When one party sues another over a business dispute, not only does the defendant deny the allegations, but it’s also common for the defendant to countersue, meaning they bring their own allegations against the individual or entity suing them. After Turner “Tfue” Tenney, a professional esports player, sued FaZe Clan, a professional esports organization, FaZe Clan turned around and sued Tenny for allegedly breaching his contract with them and denying them a portion of the income he earned from streaming.
The legal dispute started in May of 2019 when Tenney sued FaZe for allegedly operating as an unlicensed agency, blocking Tenney from various business opportunities, and taking up to 80% of the income Tenney earned.
Tenney claimed that, by allegedly operating as an unlicensed agency, FaZe had violated the California Talent Agency Act (TTA), which prohibits unlicensed agents from managing talent in the state of California. Tenney used this as his basis for asking the court to rule that his contract with FaZe was invalid because it went against California law, but FaZe argued that it hadn’t managed Tenney in the state of California, and so their contract was not subject to California law.
Tenney also alleged FaZe had breached the Gamer Agreement between Tenney and the company by failing to pay an agreed-upon fee of $2,000 per month. FaZe did pay the fee eventually, but Tenney alleged the payments were so late as to render the contract invalid.
Tenney lives in New York City, so FaZe argued that, not only was their contract with Tenney valid, but that any legal disputes between Tenney and FaZe belonged in a New York state court, rather than a California state court. The New York court agreed with FaZe on that count, and it rejected Tenney’s allegations that the tardiness of FaZe’s payments of the $2,000 monthly fee invalidated the contract.
FaZe also had its own complaints to bring against Tenney when they countersued. While Tenney was trying to sue to get out of his contract with FaZe, the esports company not only argued that the contract was valid and enforceable, but sued Tenney for allegedly breaching that contract. They also alleged Tenney had earned $20 million in streaming revenue and had not given FaZe its share of that income.
When it came to the income Tenney earned from his Fortnite creator code, the New York court rejected FaZe’s allegations that it deserved a share of that revenue. The court’s decision was based on a quote from one of the co-owners of the company, Richard “Banks” Bengston, who said the company never collected revenue from creator code and had no intention of doing so.

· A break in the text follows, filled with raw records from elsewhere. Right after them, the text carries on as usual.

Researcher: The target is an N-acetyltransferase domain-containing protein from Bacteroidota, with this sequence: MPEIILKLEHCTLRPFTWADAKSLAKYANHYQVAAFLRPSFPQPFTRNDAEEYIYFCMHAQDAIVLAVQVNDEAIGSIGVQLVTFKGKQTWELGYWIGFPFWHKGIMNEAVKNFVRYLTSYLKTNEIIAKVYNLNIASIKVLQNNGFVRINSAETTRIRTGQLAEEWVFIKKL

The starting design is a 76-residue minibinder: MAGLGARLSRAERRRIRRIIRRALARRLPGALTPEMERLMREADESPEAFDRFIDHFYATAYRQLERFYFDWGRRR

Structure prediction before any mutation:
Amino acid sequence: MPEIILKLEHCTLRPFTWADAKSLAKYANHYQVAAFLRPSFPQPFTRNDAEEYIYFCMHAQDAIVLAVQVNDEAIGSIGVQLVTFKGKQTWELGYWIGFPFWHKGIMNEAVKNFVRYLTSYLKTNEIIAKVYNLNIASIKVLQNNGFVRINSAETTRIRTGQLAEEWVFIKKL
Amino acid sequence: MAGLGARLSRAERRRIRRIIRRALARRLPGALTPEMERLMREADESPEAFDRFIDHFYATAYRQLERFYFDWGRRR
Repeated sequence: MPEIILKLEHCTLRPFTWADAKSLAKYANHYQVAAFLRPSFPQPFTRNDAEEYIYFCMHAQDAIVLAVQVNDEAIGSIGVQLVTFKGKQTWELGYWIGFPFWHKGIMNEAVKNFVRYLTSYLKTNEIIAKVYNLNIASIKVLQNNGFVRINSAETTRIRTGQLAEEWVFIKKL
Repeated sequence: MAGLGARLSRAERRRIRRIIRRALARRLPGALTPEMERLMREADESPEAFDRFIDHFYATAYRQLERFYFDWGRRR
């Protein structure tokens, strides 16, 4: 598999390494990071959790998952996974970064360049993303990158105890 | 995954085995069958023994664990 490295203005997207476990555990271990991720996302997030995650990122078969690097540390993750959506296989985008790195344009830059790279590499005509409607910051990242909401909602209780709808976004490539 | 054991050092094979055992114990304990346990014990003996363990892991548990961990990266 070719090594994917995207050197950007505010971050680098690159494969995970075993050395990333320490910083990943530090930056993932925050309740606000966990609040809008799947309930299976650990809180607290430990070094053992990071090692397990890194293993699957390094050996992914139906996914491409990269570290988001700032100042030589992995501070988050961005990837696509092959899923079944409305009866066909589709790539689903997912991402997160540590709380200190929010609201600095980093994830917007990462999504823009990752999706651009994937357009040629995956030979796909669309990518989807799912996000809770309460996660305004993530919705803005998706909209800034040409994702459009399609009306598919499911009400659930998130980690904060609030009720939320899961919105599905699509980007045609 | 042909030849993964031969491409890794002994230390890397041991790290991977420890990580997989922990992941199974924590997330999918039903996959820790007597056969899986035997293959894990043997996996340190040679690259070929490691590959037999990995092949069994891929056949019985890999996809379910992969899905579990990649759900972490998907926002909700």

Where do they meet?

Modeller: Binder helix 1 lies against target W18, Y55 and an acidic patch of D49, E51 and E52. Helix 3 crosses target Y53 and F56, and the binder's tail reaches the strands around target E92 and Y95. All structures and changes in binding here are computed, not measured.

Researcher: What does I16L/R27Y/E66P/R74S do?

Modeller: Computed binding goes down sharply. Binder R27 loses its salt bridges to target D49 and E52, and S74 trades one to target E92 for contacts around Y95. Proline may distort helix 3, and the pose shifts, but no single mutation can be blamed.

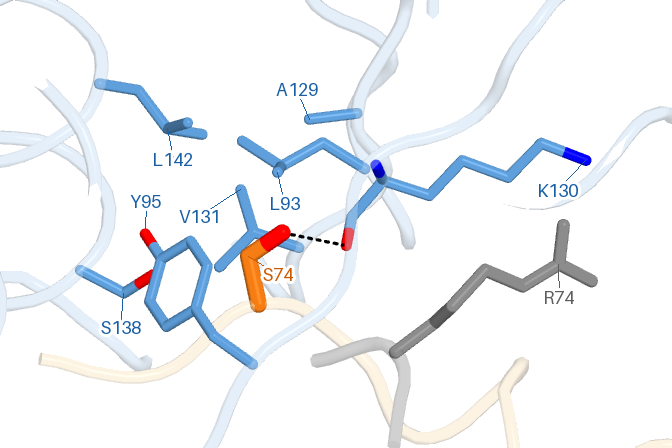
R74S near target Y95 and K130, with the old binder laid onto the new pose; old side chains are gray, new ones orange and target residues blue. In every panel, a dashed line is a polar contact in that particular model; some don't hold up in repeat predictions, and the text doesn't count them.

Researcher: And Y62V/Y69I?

The only area in which the New York court agreed with Tenney was his assertion that he might have a claim based on his allegation that FaZe had breached the TAA. The New York court said only a California judge could make a decision based on that allegation, and since FaZe’s headquarters are in Los Angeles and Tenney had worked with some of the company’s California agents, he might have a right to sue FaZe under California law.